Authors are aware of one pilot study and three other case series where LMA-P was used [19,20,21,22]. The pilot study involved 29 Asian gynaecological patients undergoing minor operations, breathing spontaneously through a size 3 LMA-P, resulting in a fast insertion of LMA (median time 19 s), an 88.5% first-attempt insertion success rate, adequate OLPs (median 25.5 cmH2O), correct positioning of device using fibreoptic inspection (vocal cords visualized in all subjects), and a postoperative sore throat incidence of 23.1%. Sng et al. [19] only used size 3 LMAs and checked position fibreoptically, thus malpositions may not have been detected adequately. Manufacturer’s guidelines were followed and sizes 4 and 5 were used in most adults in our study, which revealed optimal SGAD positions, with a smaller incidence of sore throat (12%) and a higher mean OLPs (LMA-S 27.7 cm H2O; LMA-P 31.7 cm H2O), the latter much higher than the OLPs obtained by others [23, 24].

This study further shows that LMA-P, successor of LMA-S, offers several advantages in airway management: (a) an all-silicone SGAD does not show proximal cuff folds which are often seen with the PVC version (LMA-P 2% vs. LMA-S 90%) the latter often resulting in leaks as the device does not follow contours of the epiglottis; (b) better anatomical configuration to the patient’s airway due to the flexible silicone LMA-P tube (rigid PVC LMA-S tube lacks flexibility which may fail to adjust to patient’s anatomy of oropharynx); (c) significant increase in mean OLP, which is the gold standard to create a greater barrier to gastric aspiration; and (d) less need for a different size SGAD.

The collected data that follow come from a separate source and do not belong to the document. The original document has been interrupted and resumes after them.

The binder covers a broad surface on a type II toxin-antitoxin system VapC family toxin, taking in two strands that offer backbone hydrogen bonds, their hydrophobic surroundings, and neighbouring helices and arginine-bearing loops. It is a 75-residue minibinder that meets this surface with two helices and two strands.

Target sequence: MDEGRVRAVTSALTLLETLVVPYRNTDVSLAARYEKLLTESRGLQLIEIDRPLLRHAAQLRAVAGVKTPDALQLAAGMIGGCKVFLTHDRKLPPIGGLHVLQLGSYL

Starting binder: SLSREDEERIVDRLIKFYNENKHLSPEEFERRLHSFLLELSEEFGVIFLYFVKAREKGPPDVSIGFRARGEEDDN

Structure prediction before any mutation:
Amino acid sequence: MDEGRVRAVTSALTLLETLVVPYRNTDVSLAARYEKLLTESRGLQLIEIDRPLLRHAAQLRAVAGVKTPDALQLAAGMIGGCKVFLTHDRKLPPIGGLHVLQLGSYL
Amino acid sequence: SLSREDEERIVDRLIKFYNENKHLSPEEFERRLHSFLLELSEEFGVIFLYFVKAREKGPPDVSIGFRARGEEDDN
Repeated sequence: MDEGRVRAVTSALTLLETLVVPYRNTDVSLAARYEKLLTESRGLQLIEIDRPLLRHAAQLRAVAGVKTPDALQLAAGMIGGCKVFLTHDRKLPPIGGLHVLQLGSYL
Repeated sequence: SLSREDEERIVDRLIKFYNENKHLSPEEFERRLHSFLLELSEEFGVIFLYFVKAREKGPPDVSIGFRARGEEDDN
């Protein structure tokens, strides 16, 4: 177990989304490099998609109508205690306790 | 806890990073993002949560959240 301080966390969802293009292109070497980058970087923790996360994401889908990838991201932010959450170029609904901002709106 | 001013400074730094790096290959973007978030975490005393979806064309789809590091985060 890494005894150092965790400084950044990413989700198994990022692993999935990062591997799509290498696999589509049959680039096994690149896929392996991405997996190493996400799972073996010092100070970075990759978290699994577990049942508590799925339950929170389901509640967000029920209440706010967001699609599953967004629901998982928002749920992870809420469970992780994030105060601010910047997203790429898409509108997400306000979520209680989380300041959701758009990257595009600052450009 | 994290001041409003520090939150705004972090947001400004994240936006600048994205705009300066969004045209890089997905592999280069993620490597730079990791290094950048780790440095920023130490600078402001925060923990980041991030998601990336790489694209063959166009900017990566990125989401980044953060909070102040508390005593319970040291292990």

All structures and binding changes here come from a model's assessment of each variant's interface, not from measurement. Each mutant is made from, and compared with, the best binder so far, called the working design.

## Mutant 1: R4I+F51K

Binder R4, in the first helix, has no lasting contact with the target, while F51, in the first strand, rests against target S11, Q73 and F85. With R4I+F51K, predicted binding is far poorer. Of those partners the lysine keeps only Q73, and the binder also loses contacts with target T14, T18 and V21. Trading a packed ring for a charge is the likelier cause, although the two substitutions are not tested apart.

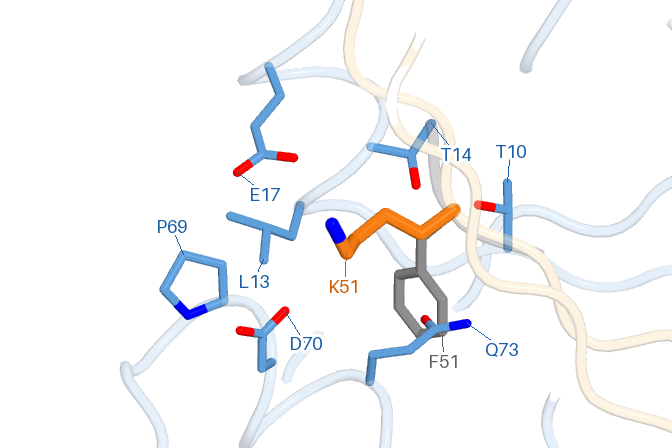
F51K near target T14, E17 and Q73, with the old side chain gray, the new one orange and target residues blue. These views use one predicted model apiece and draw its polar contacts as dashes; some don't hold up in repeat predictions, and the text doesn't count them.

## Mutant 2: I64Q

Limitations of this study included: (a) one anaesthetist inserted and checked the position of all SGADs, which may lack generalisability; (b) LMA-P is a bulkier SGAD, hence, insertion and evaluation may be more difficult in patients with limited mouth openings; (c) muscle relaxants were not used in this study, which may influence device insertion and positioning; (d) vision-guided technique may be valuable at the time of insertion of a SGAD, but does not guarantee optimal position during the maintenance of anaesthesia as the position of the epiglottis can change due to inadvertent movement of patient’s head or when one pulls on the SGAD tube; (e) the Caucasian study sample may not be generalisable to other populations; (f) other methods available to further evaluate SGAD positioning were not used (checking the position of the gastric channel, using negative pressure suction, using the passage of a gastric tube via female port or visualization of the oesophagus); and (f) study lacks blind comparison (the study was an open-label trial hence blinding was not possible).

5 Conclusions

The silicone-made LMA-Protector is more flexible and provides higher oropharyngeal leak pressures than the rigid PVC LMA-Supreme. The novel vision-guided ‘insert-detect-correct-as-you-go’ technique of adequately-sized and anatomically correctly-positioned SGADs, promotes the creation of a safe and effective patient airway and reduces the incidence of suboptimal placement thus avoids the need for further fibreoptic evaluation.